* [Task to carry out]:
Determine the number of lines in the data below that contain the string "sequence", and respond with that number alone.

**** Task data

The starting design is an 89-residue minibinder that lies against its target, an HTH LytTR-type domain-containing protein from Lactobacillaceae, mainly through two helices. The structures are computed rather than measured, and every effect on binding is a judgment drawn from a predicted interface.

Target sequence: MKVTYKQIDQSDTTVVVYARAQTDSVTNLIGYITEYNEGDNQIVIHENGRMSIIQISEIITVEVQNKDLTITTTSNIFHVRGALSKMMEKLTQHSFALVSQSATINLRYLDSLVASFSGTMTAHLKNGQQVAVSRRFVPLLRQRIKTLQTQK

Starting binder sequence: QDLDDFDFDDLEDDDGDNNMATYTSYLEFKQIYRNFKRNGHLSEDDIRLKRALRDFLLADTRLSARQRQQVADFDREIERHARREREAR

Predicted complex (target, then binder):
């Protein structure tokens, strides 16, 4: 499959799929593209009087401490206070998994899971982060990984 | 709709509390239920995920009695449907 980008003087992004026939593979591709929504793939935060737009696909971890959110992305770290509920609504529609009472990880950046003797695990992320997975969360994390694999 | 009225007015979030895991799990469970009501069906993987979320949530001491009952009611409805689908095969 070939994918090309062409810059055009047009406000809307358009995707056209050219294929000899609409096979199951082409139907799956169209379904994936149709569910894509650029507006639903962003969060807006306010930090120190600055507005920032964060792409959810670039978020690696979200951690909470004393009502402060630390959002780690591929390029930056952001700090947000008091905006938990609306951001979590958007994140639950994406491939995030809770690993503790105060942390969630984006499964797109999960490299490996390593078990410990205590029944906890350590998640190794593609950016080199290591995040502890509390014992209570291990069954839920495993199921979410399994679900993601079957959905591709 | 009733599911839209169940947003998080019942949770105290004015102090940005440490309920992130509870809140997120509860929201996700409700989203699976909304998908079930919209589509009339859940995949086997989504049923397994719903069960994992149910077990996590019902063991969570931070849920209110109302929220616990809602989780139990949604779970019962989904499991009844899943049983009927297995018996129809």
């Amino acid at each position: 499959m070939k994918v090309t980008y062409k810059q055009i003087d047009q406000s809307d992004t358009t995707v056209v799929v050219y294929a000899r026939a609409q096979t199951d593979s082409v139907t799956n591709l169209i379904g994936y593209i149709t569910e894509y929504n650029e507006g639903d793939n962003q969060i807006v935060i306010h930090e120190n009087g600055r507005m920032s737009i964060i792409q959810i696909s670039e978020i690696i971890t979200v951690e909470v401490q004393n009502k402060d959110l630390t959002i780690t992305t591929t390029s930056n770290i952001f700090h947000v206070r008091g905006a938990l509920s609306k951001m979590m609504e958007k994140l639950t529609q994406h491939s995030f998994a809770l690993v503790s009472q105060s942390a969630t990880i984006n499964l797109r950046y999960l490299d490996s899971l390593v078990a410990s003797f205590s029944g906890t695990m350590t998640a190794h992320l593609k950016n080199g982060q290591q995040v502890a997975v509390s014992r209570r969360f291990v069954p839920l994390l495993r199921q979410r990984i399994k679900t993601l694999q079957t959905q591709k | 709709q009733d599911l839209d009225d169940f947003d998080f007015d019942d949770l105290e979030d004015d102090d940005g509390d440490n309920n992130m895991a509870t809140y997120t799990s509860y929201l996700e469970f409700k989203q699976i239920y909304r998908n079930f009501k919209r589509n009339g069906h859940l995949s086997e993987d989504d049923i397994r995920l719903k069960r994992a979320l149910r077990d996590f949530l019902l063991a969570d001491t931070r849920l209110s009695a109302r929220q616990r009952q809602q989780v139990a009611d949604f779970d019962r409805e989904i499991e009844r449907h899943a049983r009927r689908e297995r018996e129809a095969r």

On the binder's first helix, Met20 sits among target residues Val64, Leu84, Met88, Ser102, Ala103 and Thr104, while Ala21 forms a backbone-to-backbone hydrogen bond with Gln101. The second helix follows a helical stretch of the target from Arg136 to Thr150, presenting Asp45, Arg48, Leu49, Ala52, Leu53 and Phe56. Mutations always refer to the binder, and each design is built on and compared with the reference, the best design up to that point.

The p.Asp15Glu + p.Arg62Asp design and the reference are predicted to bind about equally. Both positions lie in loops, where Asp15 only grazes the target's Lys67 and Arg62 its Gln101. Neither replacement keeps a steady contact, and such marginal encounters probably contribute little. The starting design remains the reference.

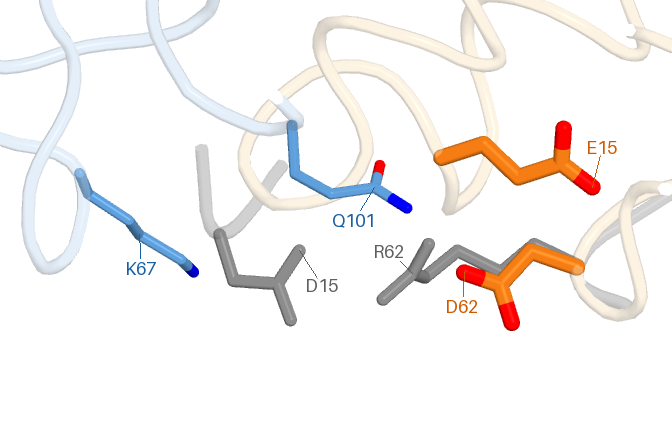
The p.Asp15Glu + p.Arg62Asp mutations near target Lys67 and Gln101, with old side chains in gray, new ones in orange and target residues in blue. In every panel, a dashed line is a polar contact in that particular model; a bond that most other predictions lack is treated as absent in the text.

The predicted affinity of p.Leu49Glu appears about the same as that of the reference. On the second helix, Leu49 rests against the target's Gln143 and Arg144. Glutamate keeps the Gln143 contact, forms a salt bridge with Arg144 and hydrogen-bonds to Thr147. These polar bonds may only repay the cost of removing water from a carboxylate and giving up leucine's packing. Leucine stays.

********

* [Final answer]:
2